WHAT IS NEEDED — The answer must be only the lines below from the one holding "R59S beside target" down to the one holding "Modelled engagement persisted", ends included, printed exactly; please omit all pictures.

(PROVIDED DATA Opens)

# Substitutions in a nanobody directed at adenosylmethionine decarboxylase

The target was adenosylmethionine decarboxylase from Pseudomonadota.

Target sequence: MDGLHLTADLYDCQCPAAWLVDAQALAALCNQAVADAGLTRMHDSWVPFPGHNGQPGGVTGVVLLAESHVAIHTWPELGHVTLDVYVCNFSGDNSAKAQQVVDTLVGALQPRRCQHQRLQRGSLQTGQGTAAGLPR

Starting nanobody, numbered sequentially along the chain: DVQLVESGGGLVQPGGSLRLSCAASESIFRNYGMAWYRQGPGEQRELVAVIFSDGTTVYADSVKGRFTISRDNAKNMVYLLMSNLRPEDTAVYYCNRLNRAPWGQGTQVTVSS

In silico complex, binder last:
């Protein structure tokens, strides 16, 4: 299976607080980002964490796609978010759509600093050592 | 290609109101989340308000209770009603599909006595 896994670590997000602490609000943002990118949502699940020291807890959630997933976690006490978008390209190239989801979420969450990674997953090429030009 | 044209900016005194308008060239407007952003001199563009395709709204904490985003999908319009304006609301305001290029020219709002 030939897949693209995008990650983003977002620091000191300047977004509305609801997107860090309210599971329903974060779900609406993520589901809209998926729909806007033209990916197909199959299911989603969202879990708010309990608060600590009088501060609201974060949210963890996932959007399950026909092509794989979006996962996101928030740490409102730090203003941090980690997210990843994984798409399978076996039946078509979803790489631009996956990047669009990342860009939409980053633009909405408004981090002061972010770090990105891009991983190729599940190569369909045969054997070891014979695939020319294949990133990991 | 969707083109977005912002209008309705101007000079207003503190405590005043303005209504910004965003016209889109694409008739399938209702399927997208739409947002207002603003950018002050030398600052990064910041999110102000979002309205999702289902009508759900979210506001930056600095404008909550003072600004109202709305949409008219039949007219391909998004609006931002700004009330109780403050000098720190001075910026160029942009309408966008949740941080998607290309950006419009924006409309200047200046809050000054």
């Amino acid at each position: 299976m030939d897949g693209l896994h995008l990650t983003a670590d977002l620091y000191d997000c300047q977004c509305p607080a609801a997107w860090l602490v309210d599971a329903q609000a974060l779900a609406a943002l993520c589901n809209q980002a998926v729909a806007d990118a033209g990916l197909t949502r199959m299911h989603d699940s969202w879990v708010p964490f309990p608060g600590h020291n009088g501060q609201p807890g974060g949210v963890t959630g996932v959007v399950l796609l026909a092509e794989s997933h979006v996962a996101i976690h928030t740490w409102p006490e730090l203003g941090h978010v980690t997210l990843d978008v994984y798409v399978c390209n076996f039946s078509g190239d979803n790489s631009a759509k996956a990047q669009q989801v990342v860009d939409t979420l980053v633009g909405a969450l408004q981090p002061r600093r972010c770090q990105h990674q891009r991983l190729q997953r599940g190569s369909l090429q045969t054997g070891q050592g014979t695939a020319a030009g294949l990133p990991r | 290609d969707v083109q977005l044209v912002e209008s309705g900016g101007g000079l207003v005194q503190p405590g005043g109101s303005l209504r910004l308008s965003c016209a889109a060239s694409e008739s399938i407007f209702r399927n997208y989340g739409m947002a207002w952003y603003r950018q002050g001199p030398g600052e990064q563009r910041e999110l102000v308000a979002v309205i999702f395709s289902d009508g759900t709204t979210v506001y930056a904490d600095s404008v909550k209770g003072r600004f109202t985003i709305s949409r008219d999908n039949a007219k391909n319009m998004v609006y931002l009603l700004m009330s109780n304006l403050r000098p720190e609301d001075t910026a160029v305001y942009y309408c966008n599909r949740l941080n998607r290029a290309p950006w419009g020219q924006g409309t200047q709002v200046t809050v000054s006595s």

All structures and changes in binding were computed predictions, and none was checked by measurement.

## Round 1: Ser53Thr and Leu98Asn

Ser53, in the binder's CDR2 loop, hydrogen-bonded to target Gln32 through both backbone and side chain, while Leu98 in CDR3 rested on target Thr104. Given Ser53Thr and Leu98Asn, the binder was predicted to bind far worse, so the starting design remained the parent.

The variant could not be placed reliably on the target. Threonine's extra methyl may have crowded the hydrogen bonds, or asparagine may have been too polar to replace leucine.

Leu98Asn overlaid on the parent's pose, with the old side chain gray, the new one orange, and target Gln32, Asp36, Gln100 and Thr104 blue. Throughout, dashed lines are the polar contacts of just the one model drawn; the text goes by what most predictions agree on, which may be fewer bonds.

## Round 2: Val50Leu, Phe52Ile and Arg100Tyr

(PROVIDED DATA Closes)
(PROVIDED DATA Opens)

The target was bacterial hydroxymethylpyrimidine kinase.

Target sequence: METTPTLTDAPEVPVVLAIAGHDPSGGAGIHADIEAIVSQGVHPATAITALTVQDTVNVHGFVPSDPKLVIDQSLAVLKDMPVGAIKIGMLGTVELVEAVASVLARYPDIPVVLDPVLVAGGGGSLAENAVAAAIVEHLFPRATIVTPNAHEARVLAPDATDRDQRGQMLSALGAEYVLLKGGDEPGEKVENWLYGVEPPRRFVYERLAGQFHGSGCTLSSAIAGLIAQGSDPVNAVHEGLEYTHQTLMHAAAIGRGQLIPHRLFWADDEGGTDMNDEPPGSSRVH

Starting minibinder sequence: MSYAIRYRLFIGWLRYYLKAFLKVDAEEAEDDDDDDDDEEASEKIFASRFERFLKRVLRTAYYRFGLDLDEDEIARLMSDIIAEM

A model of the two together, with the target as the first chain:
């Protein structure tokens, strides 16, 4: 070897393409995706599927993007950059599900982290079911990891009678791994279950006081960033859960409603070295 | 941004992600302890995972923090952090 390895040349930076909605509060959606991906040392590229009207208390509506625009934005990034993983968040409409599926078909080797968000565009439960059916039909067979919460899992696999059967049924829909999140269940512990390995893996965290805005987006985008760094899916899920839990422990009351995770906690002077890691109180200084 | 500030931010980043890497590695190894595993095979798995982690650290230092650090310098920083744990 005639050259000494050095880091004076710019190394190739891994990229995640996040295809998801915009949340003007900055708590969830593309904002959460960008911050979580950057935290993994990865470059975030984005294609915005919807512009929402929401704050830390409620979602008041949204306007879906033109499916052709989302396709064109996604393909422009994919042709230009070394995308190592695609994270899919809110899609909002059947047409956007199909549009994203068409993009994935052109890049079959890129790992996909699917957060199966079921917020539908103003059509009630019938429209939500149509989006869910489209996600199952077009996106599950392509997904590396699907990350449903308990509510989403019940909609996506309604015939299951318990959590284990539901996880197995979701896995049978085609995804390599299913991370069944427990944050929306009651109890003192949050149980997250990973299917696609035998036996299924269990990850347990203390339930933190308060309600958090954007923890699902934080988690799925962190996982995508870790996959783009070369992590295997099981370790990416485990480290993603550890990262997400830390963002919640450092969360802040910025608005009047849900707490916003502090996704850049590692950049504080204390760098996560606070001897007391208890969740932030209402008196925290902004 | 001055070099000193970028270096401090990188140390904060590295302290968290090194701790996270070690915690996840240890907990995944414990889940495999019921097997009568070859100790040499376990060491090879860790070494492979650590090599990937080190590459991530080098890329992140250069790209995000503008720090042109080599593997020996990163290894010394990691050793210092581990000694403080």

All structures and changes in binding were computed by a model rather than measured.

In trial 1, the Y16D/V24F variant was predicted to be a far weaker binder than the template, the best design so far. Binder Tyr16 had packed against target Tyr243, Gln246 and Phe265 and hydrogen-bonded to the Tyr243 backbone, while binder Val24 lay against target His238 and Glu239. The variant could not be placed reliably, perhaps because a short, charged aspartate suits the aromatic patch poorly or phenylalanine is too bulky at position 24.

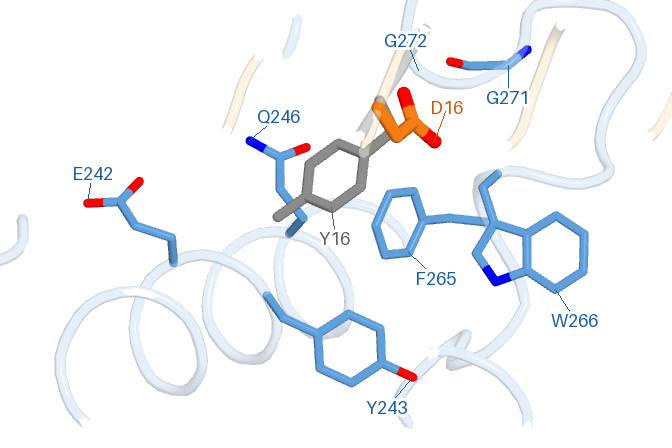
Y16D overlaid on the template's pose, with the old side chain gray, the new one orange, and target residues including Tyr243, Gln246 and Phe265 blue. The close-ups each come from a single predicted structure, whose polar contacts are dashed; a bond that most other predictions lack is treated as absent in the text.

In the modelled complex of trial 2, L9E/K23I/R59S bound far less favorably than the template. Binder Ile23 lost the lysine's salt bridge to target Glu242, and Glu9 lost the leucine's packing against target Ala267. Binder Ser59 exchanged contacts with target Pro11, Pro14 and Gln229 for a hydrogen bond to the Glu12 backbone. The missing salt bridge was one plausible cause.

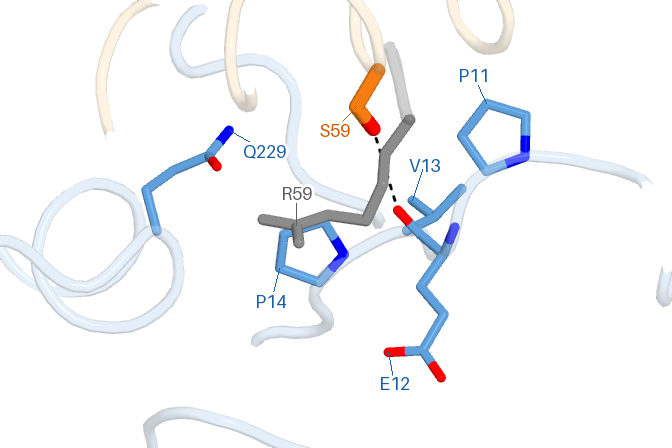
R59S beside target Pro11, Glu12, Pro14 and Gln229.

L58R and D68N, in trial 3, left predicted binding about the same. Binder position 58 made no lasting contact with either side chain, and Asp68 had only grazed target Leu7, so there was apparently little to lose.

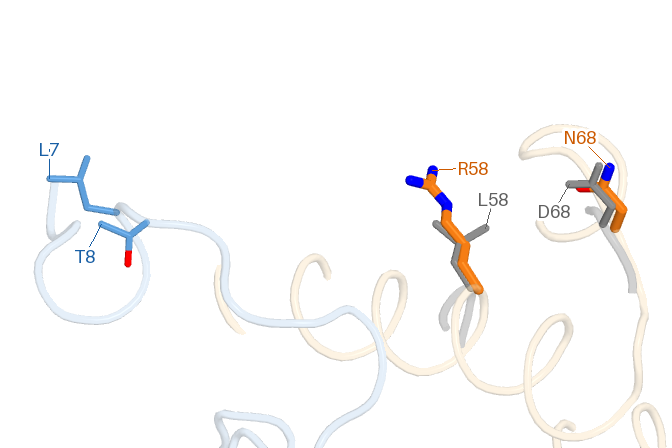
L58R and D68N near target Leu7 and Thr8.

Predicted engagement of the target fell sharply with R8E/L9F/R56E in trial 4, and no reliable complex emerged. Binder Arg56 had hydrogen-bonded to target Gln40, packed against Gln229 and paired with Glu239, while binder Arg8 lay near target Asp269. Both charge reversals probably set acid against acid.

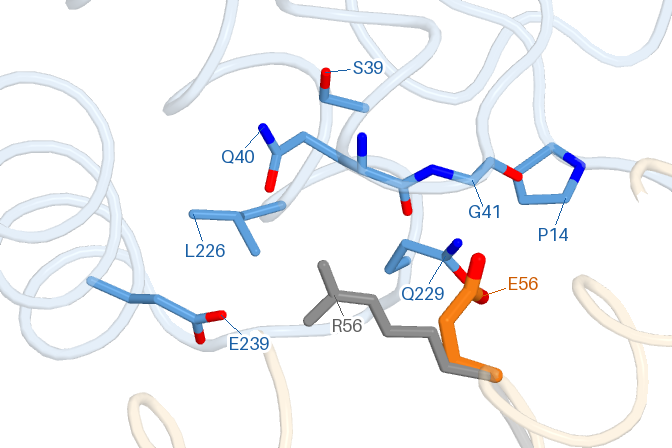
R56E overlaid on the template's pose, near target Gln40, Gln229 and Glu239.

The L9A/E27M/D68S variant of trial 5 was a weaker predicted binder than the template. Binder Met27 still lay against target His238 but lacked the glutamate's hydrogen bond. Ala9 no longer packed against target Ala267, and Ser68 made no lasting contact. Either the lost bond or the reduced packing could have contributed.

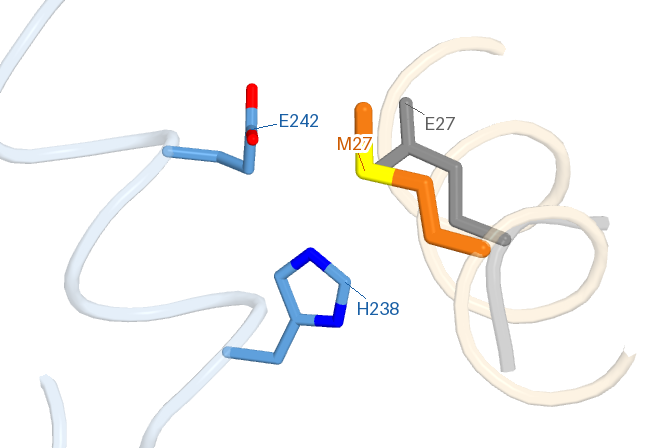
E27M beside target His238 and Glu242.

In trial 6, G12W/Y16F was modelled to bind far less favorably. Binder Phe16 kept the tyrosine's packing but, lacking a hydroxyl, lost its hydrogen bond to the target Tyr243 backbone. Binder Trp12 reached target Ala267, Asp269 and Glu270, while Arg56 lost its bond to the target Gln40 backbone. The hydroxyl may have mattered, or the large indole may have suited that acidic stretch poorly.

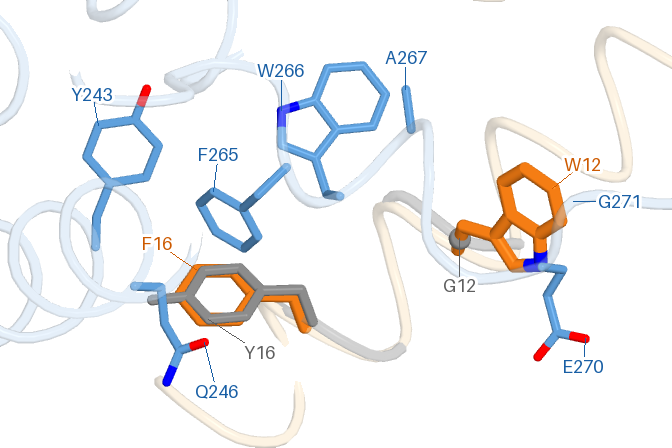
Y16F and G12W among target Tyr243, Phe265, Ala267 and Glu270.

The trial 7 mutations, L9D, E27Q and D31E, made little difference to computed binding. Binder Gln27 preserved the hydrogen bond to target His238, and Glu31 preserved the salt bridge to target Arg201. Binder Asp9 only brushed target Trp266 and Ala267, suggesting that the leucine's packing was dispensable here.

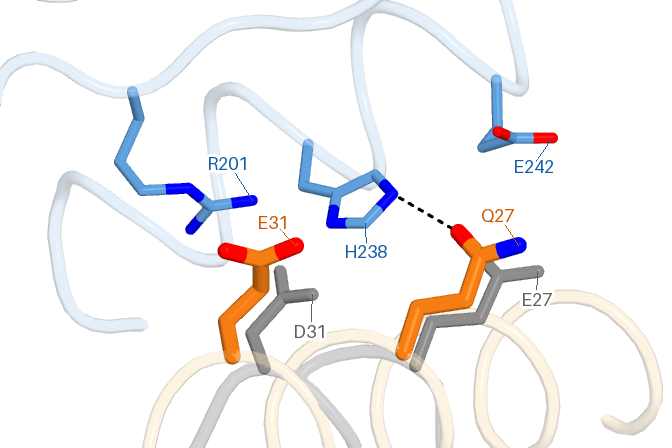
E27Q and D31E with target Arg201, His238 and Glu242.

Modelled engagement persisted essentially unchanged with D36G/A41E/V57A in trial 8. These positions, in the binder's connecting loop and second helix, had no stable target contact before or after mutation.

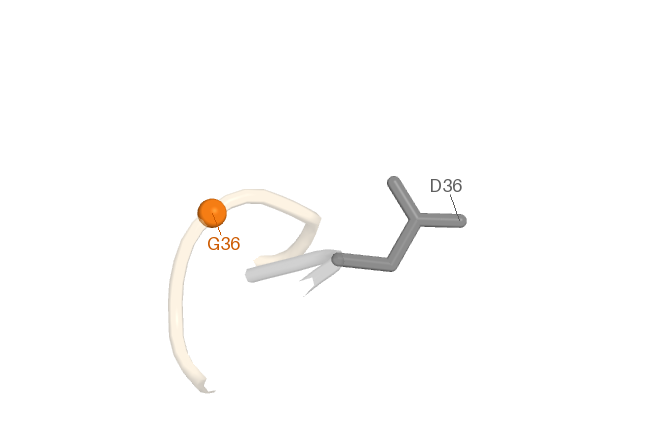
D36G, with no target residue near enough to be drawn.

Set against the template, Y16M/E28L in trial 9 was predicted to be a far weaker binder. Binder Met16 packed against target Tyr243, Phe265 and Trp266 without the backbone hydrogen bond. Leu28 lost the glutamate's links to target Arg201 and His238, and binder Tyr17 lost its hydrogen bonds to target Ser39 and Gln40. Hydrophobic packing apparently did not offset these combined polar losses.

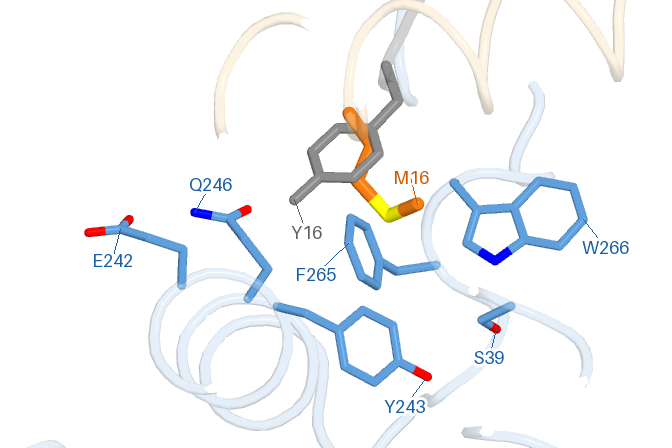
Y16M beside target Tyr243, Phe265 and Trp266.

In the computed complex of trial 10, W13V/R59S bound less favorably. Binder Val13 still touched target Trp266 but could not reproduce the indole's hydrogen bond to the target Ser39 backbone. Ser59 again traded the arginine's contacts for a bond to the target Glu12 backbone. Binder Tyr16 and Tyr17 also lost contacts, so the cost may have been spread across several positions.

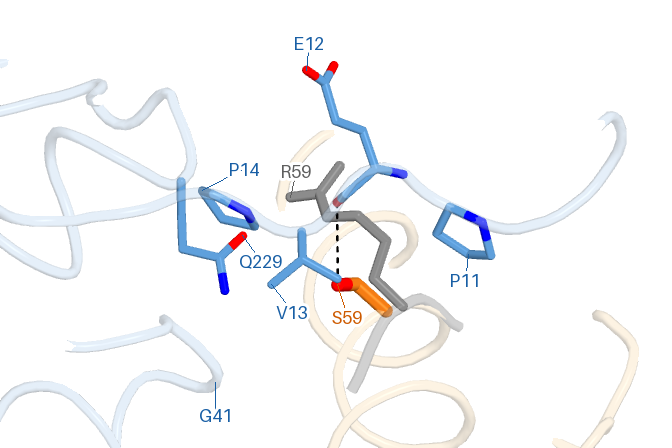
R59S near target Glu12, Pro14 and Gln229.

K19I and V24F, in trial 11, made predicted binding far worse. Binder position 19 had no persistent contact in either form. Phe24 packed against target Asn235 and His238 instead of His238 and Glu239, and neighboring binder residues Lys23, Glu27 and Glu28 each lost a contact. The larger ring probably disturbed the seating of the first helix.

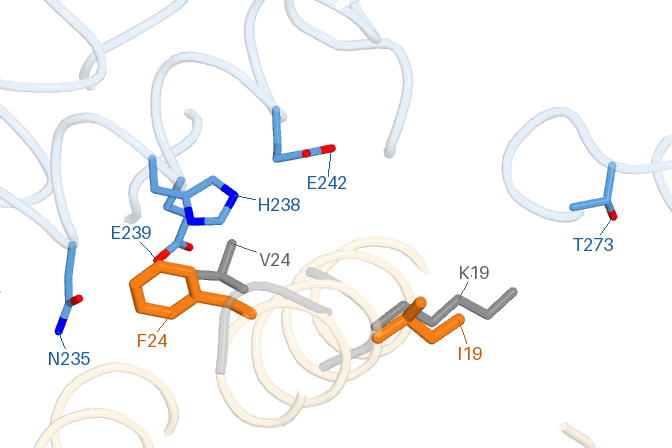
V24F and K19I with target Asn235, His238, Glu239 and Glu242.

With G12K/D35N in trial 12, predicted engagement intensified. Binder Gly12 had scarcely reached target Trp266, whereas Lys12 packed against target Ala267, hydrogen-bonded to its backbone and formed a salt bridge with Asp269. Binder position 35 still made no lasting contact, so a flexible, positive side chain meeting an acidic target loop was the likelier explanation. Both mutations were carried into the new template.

(PROVIDED DATA Closes)

EXPECTED ANSWER —
R59S beside target Pro11, Glu12, Pro14 and Gln229.

L58R and D68N, in trial 3, left predicted binding about the same. Binder position 58 made no lasting contact with either side chain, and Asp68 had only grazed target Leu7, so there was apparently little to lose.

L58R and D68N near target Leu7 and Thr8.

Predicted engagement of the target fell sharply with R8E/L9F/R56E in trial 4, and no reliable complex emerged. Binder Arg56 had hydrogen-bonded to target Gln40, packed against Gln229 and paired with Glu239, while binder Arg8 lay near target Asp269. Both charge reversals probably set acid against acid.

R56E overlaid on the template's pose, near target Gln40, Gln229 and Glu239.

The L9A/E27M/D68S variant of trial 5 was a weaker predicted binder than the template. Binder Met27 still lay against target His238 but lacked the glutamate's hydrogen bond. Ala9 no longer packed against target Ala267, and Ser68 made no lasting contact. Either the lost bond or the reduced packing could have contributed.

E27M beside target His238 and Glu242.

In trial 6, G12W/Y16F was modelled to bind far less favorably. Binder Phe16 kept the tyrosine's packing but, lacking a hydroxyl, lost its hydrogen bond to the target Tyr243 backbone. Binder Trp12 reached target Ala267, Asp269 and Glu270, while Arg56 lost its bond to the target Gln40 backbone. The hydroxyl may have mattered, or the large indole may have suited that acidic stretch poorly.

Y16F and G12W among target Tyr243, Phe265, Ala267 and Glu270.

The trial 7 mutations, L9D, E27Q and D31E, made little difference to computed binding. Binder Gln27 preserved the hydrogen bond to target His238, and Glu31 preserved the salt bridge to target Arg201. Binder Asp9 only brushed target Trp266 and Ala267, suggesting that the leucine's packing was dispensable here.

E27Q and D31E with target Arg201, His238 and Glu242.

Modelled engagement persisted essentially unchanged with D36G/A41E/V57A in trial 8. These positions, in the binder's connecting loop and second helix, had no stable target contact before or after mutation.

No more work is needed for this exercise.